**TO DO**
Pictures do not belong in the copy; transcribe everything else in the records exactly.
*** INFORMATION ***
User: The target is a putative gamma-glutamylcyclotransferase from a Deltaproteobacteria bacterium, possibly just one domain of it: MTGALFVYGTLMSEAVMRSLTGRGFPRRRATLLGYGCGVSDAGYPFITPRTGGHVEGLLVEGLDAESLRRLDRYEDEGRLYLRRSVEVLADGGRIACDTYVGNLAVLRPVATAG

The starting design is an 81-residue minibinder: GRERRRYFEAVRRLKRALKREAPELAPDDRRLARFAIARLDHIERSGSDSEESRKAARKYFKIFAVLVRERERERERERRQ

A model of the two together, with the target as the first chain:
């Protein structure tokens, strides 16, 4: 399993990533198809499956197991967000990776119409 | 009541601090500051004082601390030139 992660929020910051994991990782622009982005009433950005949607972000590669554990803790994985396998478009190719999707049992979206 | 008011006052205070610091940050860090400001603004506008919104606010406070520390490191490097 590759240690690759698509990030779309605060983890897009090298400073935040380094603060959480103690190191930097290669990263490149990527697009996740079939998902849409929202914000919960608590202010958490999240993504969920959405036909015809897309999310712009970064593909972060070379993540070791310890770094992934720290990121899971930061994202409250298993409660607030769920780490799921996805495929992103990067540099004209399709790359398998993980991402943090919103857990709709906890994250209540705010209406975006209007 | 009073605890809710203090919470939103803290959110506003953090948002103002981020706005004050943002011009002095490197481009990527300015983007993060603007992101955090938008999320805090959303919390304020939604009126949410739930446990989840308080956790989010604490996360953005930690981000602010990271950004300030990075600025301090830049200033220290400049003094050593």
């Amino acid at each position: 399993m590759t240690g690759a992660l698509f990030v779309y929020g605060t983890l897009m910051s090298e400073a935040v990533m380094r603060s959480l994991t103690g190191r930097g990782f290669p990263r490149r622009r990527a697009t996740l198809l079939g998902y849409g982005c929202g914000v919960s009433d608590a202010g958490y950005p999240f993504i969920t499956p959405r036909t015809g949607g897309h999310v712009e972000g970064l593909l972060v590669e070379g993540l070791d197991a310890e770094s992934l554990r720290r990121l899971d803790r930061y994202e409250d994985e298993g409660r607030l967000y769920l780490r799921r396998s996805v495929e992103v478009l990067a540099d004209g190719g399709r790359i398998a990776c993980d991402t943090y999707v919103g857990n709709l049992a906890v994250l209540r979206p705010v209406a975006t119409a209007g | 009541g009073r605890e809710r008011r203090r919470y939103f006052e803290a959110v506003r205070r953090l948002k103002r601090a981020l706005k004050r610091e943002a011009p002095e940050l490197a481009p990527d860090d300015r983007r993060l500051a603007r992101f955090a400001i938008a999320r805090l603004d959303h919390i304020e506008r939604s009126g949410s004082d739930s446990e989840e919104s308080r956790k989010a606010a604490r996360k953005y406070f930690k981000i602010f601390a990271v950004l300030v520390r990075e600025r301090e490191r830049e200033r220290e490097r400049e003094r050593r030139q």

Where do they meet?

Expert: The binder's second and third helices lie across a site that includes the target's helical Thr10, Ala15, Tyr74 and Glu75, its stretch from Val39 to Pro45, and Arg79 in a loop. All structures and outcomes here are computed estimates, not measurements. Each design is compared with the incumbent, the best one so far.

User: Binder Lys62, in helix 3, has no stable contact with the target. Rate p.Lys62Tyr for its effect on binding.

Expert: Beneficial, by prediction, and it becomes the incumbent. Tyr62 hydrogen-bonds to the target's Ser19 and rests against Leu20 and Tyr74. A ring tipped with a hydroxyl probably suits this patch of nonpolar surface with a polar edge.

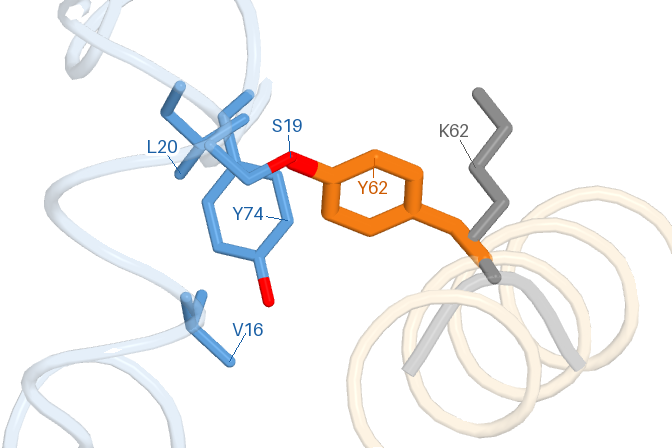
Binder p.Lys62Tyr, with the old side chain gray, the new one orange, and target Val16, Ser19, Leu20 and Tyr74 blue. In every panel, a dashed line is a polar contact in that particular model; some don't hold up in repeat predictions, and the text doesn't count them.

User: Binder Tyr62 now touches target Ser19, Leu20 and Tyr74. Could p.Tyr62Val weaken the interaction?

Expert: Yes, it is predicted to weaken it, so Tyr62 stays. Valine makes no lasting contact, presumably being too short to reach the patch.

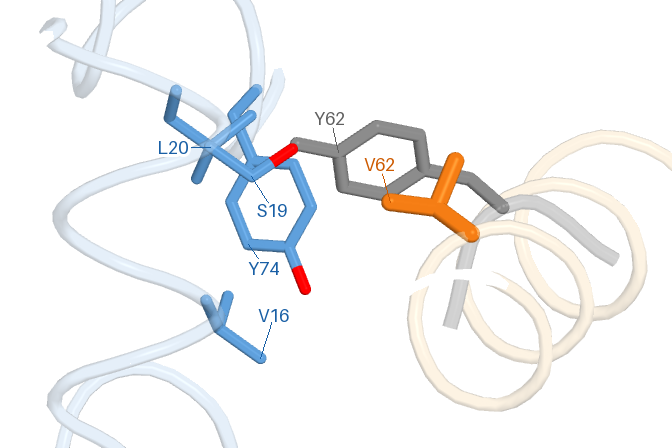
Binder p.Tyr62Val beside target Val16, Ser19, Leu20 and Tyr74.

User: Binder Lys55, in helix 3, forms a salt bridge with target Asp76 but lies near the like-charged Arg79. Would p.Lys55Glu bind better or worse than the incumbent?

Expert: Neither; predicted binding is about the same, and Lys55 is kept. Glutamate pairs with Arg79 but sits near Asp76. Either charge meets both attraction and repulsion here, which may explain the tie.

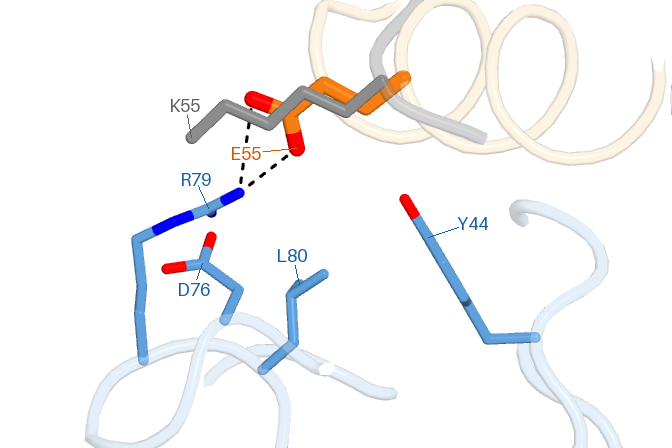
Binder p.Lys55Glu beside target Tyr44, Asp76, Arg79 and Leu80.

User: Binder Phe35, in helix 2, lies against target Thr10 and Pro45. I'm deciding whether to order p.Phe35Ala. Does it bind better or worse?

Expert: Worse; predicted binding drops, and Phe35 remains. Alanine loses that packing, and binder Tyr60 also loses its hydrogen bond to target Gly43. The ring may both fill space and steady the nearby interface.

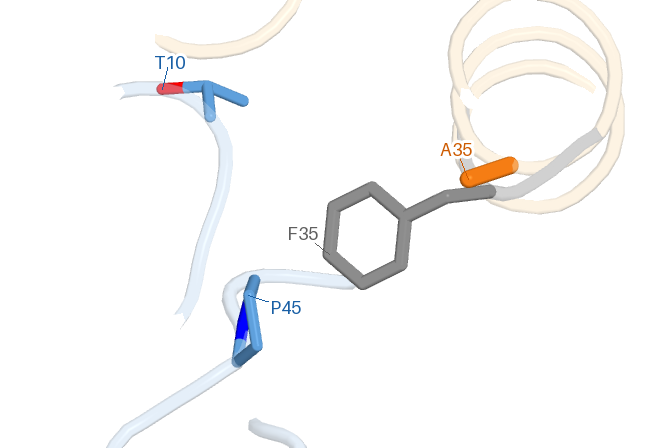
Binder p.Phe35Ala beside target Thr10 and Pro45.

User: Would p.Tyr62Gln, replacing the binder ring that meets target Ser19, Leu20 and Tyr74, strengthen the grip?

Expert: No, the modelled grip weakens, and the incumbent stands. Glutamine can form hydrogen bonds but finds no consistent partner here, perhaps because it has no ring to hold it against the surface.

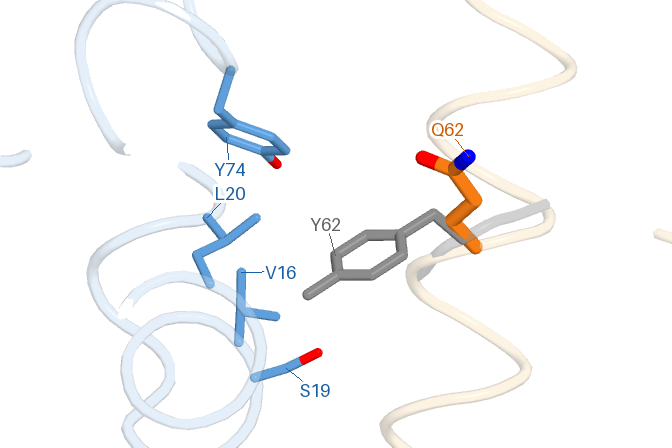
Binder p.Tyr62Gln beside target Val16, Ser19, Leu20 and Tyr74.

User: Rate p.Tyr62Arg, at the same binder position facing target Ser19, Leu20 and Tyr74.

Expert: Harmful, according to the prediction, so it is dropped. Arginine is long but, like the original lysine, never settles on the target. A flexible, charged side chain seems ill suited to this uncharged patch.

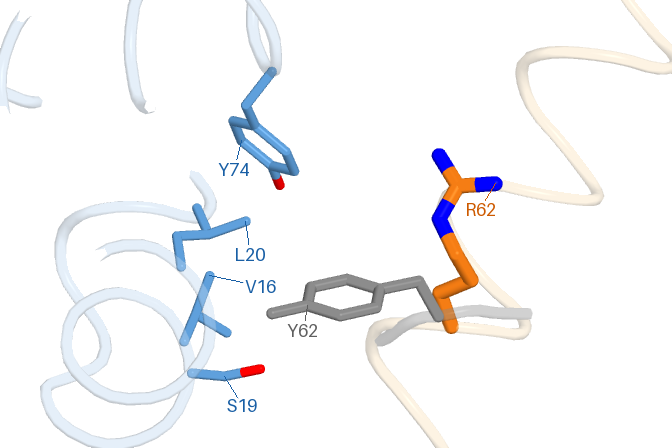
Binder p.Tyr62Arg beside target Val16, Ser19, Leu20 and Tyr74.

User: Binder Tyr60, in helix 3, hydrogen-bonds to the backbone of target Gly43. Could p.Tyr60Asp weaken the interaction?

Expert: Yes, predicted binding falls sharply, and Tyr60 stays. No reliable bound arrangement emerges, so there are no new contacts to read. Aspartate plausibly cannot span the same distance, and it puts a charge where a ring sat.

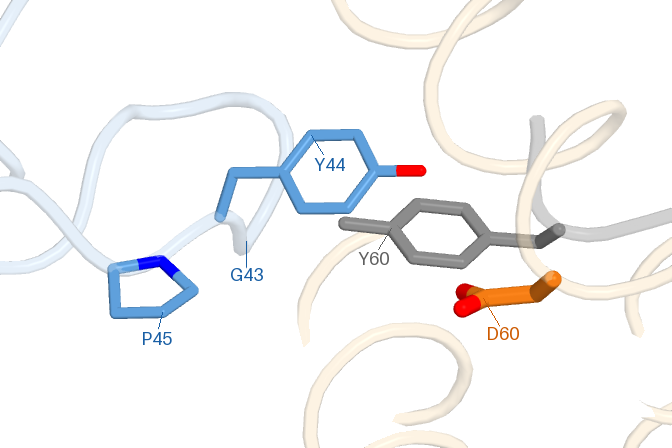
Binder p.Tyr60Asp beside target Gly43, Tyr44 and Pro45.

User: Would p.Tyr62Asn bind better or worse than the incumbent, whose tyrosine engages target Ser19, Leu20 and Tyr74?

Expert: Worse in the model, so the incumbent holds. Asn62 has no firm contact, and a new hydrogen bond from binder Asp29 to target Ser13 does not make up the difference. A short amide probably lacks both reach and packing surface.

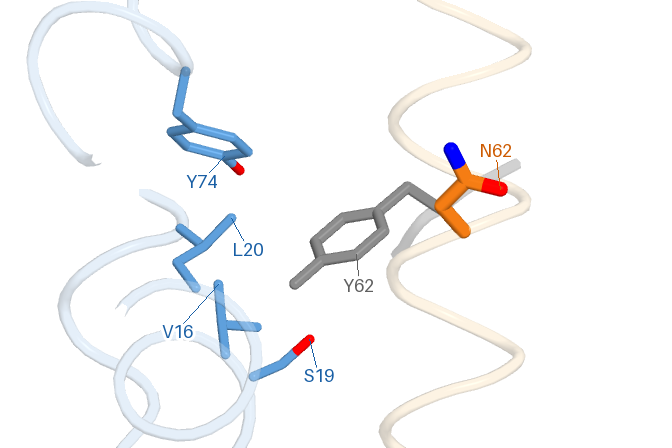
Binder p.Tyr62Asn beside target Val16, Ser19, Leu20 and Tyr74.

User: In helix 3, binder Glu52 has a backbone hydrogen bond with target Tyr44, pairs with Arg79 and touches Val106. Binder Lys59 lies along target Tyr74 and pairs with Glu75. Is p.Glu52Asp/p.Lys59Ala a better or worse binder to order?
*** End of INFORMATION ***
**REPLY TO THE TASK**
User: The target is a putative gamma-glutamylcyclotransferase from a Deltaproteobacteria bacterium, possibly just one domain of it: MTGALFVYGTLMSEAVMRSLTGRGFPRRRATLLGYGCGVSDAGYPFITPRTGGHVEGLLVEGLDAESLRRLDRYEDEGRLYLRRSVEVLADGGRIACDTYVGNLAVLRPVATAG

The starting design is an 81-residue minibinder: GRERRRYFEAVRRLKRALKREAPELAPDDRRLARFAIARLDHIERSGSDSEESRKAARKYFKIFAVLVRERERERERERRQ

A model of the two together, with the target as the first chain:
């Protein structure tokens, strides 16, 4: 399993990533198809499956197991967000990776119409 | 009541601090500051004082601390030139 992660929020910051994991990782622009982005009433950005949607972000590669554990803790994985396998478009190719999707049992979206 | 008011006052205070610091940050860090400001603004506008919104606010406070520390490191490097 590759240690690759698509990030779309605060983890897009090298400073935040380094603060959480103690190191930097290669990263490149990527697009996740079939998902849409929202914000919960608590202010958490999240993504969920959405036909015809897309999310712009970064593909972060070379993540070791310890770094992934720290990121899971930061994202409250298993409660607030769920780490799921996805495929992103990067540099004209399709790359398998993980991402943090919103857990709709906890994250209540705010209406975006209007 | 009073605890809710203090919470939103803290959110506003953090948002103002981020706005004050943002011009002095490197481009990527300015983007993060603007992101955090938008999320805090959303919390304020939604009126949410739930446990989840308080956790989010604490996360953005930690981000602010990271950004300030990075600025301090830049200033220290400049003094050593």
């Amino acid at each position: 399993m590759t240690g690759a992660l698509f990030v779309y929020g605060t983890l897009m910051s090298e400073a935040v990533m380094r603060s959480l994991t103690g190191r930097g990782f290669p990263r490149r622009r990527a697009t996740l198809l079939g998902y849409g982005c929202g914000v919960s009433d608590a202010g958490y950005p999240f993504i969920t499956p959405r036909t015809g949607g897309h999310v712009e972000g970064l593909l972060v590669e070379g993540l070791d197991a310890e770094s992934l554990r720290r990121l899971d803790r930061y994202e409250d994985e298993g409660r607030l967000y769920l780490r799921r396998s996805v495929e992103v478009l990067a540099d004209g190719g399709r790359i398998a990776c993980d991402t943090y999707v919103g857990n709709l049992a906890v994250l209540r979206p705010v209406a975006t119409a209007g | 009541g009073r605890e809710r008011r203090r919470y939103f006052e803290a959110v506003r205070r953090l948002k103002r601090a981020l706005k004050r610091e943002a011009p002095e940050l490197a481009p990527d860090d300015r983007r993060l500051a603007r992101f955090a400001i938008a999320r805090l603004d959303h919390i304020e506008r939604s009126g949410s004082d739930s446990e989840e919104s308080r956790k989010a606010a604490r996360k953005y406070f930690k981000i602010f601390a990271v950004l300030v520390r990075e600025r301090e490191r830049e200033r220290e490097r400049e003094r050593r030139q």

Where do they meet?

Expert: The binder's second and third helices lie across a site that includes the target's helical Thr10, Ala15, Tyr74 and Glu75, its stretch from Val39 to Pro45, and Arg79 in a loop. All structures and outcomes here are computed estimates, not measurements. Each design is compared with the incumbent, the best one so far.

User: Binder Lys62, in helix 3, has no stable contact with the target. Rate p.Lys62Tyr for its effect on binding.

Expert: Beneficial, by prediction, and it becomes the incumbent. Tyr62 hydrogen-bonds to the target's Ser19 and rests against Leu20 and Tyr74. A ring tipped with a hydroxyl probably suits this patch of nonpolar surface with a polar edge.

Binder p.Lys62Tyr, with the old side chain gray, the new one orange, and target Val16, Ser19, Leu20 and Tyr74 blue. In every panel, a dashed line is a polar contact in that particular model; some don't hold up in repeat predictions, and the text doesn't count them.

User: Binder Tyr62 now touches target Ser19, Leu20 and Tyr74. Could p.Tyr62Val weaken the interaction?

Expert: Yes, it is predicted to weaken it, so Tyr62 stays. Valine makes no lasting contact, presumably being too short to reach the patch.

Binder p.Tyr62Val beside target Val16, Ser19, Leu20 and Tyr74.

User: Binder Lys55, in helix 3, forms a salt bridge with target Asp76 but lies near the like-charged Arg79. Would p.Lys55Glu bind better or worse than the incumbent?

Expert: Neither; predicted binding is about the same, and Lys55 is kept. Glutamate pairs with Arg79 but sits near Asp76. Either charge meets both attraction and repulsion here, which may explain the tie.

Binder p.Lys55Glu beside target Tyr44, Asp76, Arg79 and Leu80.

User: Binder Phe35, in helix 2, lies against target Thr10 and Pro45. I'm deciding whether to order p.Phe35Ala. Does it bind better or worse?

Expert: Worse; predicted binding drops, and Phe35 remains. Alanine loses that packing, and binder Tyr60 also loses its hydrogen bond to target Gly43. The ring may both fill space and steady the nearby interface.

Binder p.Phe35Ala beside target Thr10 and Pro45.

User: Would p.Tyr62Gln, replacing the binder ring that meets target Ser19, Leu20 and Tyr74, strengthen the grip?

Expert: No, the modelled grip weakens, and the incumbent stands. Glutamine can form hydrogen bonds but finds no consistent partner here, perhaps because it has no ring to hold it against the surface.

Binder p.Tyr62Gln beside target Val16, Ser19, Leu20 and Tyr74.

User: Rate p.Tyr62Arg, at the same binder position facing target Ser19, Leu20 and Tyr74.

Expert: Harmful, according to the prediction, so it is dropped. Arginine is long but, like the original lysine, never settles on the target. A flexible, charged side chain seems ill suited to this uncharged patch.

Binder p.Tyr62Arg beside target Val16, Ser19, Leu20 and Tyr74.

User: Binder Tyr60, in helix 3, hydrogen-bonds to the backbone of target Gly43. Could p.Tyr60Asp weaken the interaction?

Expert: Yes, predicted binding falls sharply, and Tyr60 stays. No reliable bound arrangement emerges, so there are no new contacts to read. Aspartate plausibly cannot span the same distance, and it puts a charge where a ring sat.

Binder p.Tyr60Asp beside target Gly43, Tyr44 and Pro45.

User: Would p.Tyr62Asn bind better or worse than the incumbent, whose tyrosine engages target Ser19, Leu20 and Tyr74?

Expert: Worse in the model, so the incumbent holds. Asn62 has no firm contact, and a new hydrogen bond from binder Asp29 to target Ser13 does not make up the difference. A short amide probably lacks both reach and packing surface.

Binder p.Tyr62Asn beside target Val16, Ser19, Leu20 and Tyr74.

User: In helix 3, binder Glu52 has a backbone hydrogen bond with target Tyr44, pairs with Arg79 and touches Val106. Binder Lys59 lies along target Tyr74 and pairs with Glu75. Is p.Glu52Asp/p.Lys59Ala a better or worse binder to order?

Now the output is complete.